START Data for processing

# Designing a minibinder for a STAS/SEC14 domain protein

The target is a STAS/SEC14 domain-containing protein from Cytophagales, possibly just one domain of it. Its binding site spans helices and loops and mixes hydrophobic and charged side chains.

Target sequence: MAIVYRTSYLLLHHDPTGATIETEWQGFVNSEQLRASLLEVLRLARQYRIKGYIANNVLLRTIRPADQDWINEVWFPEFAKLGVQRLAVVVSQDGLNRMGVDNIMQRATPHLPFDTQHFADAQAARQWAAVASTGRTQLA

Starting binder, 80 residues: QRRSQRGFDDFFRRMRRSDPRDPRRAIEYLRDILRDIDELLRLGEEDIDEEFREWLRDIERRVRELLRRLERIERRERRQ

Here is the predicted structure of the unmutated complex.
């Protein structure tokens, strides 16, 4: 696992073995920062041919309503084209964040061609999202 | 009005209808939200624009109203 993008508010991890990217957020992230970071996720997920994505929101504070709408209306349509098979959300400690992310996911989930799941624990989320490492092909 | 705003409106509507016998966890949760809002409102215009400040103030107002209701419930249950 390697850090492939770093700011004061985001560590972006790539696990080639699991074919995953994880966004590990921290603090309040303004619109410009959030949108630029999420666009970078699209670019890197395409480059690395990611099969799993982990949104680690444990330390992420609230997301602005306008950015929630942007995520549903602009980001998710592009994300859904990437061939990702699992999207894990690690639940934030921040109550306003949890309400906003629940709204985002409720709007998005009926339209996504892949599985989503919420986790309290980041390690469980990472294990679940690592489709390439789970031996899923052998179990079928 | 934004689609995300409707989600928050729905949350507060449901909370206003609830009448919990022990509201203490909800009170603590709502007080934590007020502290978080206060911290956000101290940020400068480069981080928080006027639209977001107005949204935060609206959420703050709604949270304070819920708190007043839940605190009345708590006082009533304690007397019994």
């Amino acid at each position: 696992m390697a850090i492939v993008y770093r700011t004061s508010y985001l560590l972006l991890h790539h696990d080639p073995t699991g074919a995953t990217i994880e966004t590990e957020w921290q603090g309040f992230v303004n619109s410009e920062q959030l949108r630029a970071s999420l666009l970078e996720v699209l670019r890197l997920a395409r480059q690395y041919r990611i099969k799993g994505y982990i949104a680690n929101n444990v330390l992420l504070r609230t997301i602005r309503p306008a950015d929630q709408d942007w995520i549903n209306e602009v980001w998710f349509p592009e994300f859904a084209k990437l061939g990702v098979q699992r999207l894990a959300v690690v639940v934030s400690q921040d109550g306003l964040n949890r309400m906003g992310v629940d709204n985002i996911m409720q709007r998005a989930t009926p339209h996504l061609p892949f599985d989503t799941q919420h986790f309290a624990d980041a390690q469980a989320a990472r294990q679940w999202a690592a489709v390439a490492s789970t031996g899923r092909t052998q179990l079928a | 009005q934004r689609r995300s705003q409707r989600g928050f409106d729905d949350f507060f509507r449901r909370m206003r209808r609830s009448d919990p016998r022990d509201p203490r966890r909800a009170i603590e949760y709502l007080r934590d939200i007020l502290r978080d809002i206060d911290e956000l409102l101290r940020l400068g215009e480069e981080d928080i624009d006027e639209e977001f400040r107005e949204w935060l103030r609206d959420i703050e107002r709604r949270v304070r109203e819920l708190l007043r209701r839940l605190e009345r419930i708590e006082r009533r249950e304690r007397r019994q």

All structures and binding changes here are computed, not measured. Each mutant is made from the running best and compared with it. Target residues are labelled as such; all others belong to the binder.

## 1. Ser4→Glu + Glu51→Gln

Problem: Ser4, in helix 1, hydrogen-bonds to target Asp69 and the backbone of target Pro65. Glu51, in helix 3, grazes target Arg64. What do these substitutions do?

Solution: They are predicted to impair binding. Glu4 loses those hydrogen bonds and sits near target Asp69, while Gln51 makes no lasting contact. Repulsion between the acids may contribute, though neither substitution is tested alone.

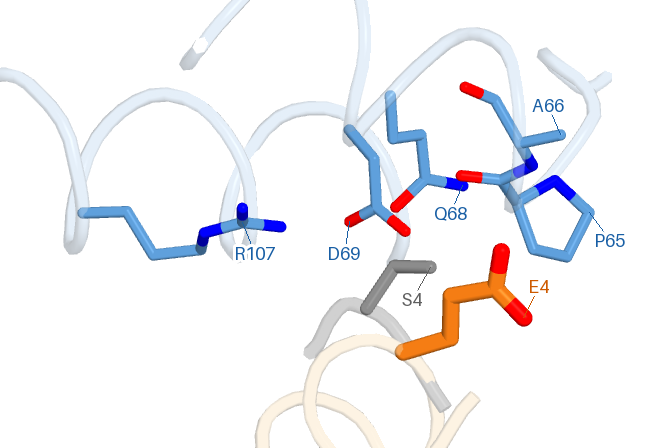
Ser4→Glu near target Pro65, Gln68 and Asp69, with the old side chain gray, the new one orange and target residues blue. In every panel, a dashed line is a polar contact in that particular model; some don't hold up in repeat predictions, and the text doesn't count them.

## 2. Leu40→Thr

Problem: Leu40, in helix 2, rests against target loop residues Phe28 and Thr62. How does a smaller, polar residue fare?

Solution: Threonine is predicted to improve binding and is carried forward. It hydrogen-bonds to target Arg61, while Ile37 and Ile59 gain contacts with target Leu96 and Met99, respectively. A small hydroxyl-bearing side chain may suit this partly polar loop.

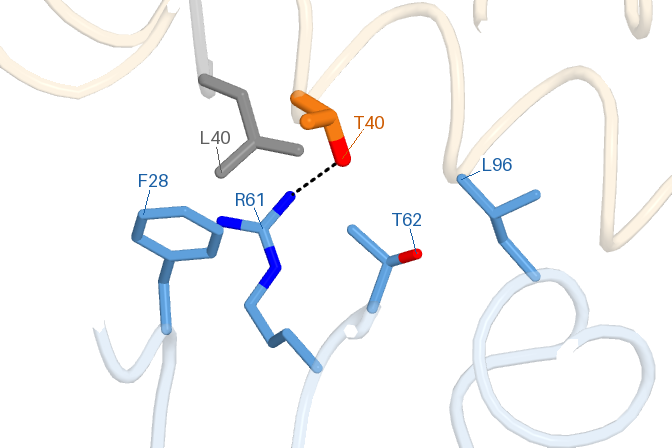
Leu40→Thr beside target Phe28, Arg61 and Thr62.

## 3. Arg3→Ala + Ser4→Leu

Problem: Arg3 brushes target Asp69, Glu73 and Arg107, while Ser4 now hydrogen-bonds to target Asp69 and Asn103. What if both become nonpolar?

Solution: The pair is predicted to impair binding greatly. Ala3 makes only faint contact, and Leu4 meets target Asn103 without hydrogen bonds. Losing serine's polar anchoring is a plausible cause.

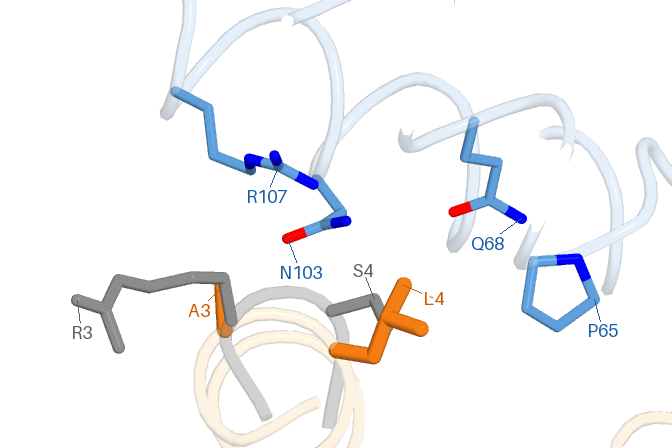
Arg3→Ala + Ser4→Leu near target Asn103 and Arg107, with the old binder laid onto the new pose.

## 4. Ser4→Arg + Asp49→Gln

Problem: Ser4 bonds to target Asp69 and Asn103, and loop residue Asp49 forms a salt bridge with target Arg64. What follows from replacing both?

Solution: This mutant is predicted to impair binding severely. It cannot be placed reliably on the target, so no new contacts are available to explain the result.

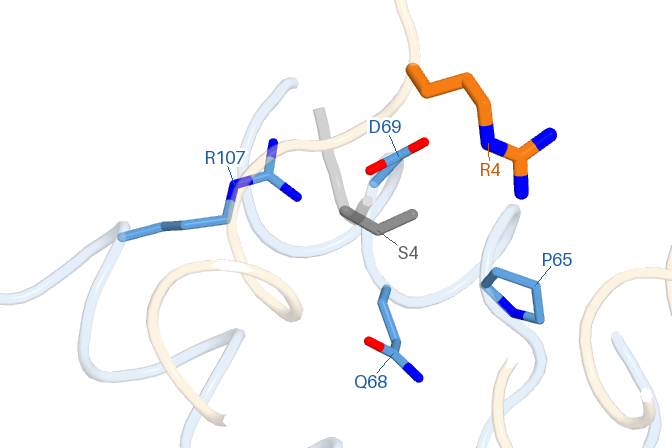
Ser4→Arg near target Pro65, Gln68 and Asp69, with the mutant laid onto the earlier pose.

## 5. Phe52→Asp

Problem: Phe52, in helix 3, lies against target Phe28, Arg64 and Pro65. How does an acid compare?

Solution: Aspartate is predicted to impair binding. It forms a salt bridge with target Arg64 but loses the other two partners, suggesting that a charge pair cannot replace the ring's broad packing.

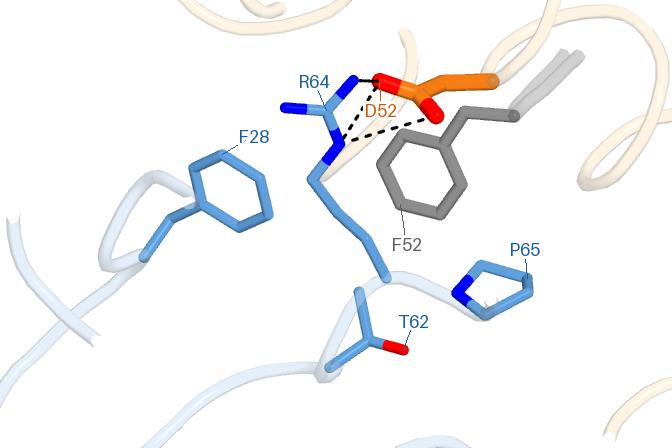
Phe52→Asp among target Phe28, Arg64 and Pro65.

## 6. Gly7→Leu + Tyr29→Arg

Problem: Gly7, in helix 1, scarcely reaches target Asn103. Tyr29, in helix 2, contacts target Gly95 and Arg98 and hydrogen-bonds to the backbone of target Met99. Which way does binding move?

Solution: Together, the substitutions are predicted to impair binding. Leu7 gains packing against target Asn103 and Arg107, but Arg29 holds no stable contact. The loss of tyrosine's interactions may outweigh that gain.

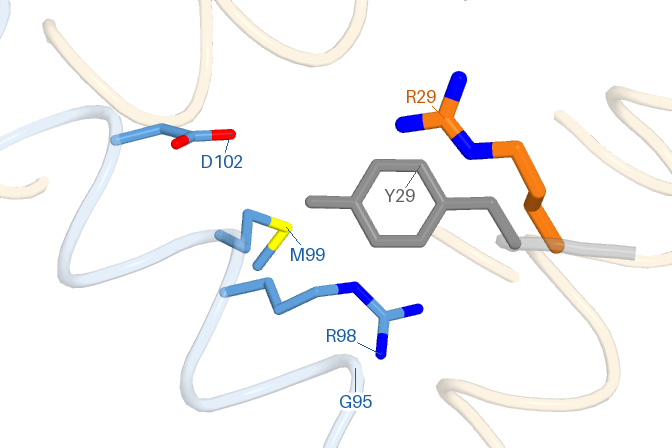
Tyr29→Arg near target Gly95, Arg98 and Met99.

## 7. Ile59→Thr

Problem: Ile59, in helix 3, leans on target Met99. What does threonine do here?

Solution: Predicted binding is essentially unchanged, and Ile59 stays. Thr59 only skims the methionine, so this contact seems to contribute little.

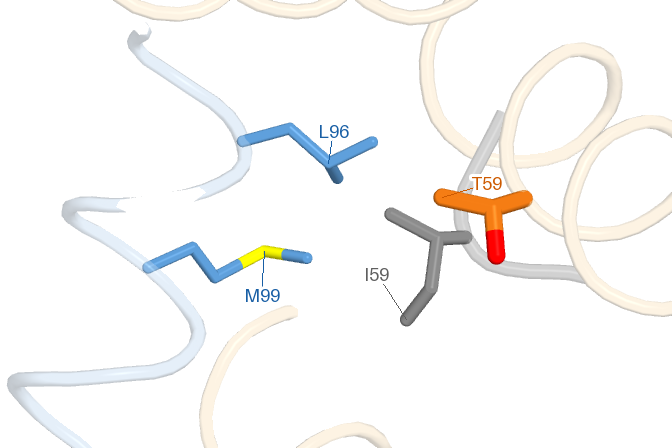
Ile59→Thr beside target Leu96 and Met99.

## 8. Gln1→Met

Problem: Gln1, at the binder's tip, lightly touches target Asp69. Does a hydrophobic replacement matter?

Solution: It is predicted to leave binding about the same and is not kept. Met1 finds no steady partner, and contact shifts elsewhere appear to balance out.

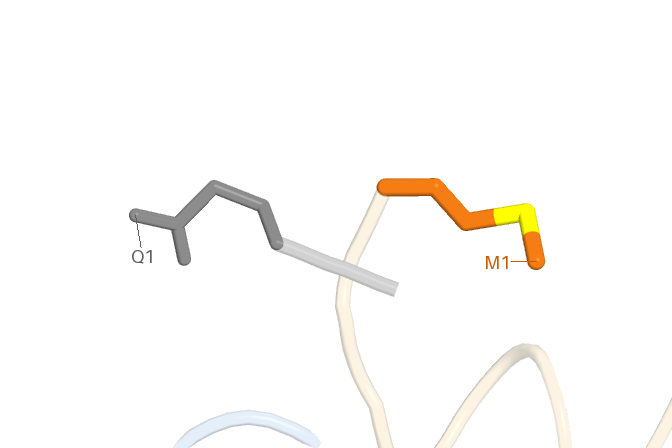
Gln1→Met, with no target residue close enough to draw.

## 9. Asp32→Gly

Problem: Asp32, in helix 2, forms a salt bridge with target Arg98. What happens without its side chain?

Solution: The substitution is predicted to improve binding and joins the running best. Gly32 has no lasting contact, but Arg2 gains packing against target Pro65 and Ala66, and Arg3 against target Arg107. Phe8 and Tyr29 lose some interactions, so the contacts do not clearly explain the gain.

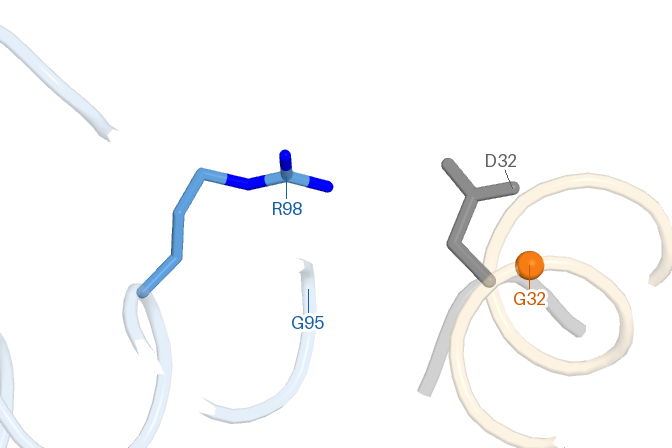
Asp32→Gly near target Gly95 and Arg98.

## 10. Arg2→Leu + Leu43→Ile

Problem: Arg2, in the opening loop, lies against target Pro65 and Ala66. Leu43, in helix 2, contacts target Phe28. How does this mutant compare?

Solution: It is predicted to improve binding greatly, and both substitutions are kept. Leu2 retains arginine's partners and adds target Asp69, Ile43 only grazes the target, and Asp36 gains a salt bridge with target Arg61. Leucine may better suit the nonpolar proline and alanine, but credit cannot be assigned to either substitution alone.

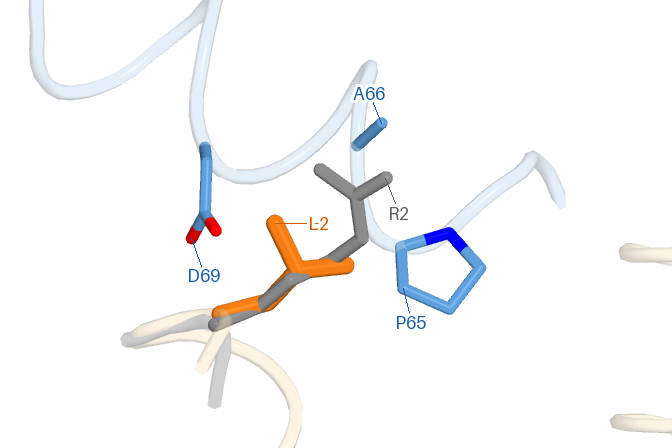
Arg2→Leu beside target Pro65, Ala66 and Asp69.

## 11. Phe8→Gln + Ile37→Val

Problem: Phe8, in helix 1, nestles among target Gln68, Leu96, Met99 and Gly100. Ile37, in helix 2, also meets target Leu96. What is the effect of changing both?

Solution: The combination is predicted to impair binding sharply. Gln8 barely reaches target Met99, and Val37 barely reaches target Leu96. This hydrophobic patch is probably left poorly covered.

END Data for processing

» **Exercise directions**: The lines to extract from the data above begin with the line containing "## 6. Gly7→Leu + Tyr29→Arg" and end with the line containing "Problem: Gly7, in". Extract them exactly, including both.

» **Written answer**:
## 6. Gly7→Leu + Tyr29→Arg

Problem: Gly7, in helix 1, scarcely reaches target Asn103. Tyr29, in helix 2, contacts target Gly95 and Arg98 and hydrogen-bonds to the backbone of target Met99. Which way does binding move?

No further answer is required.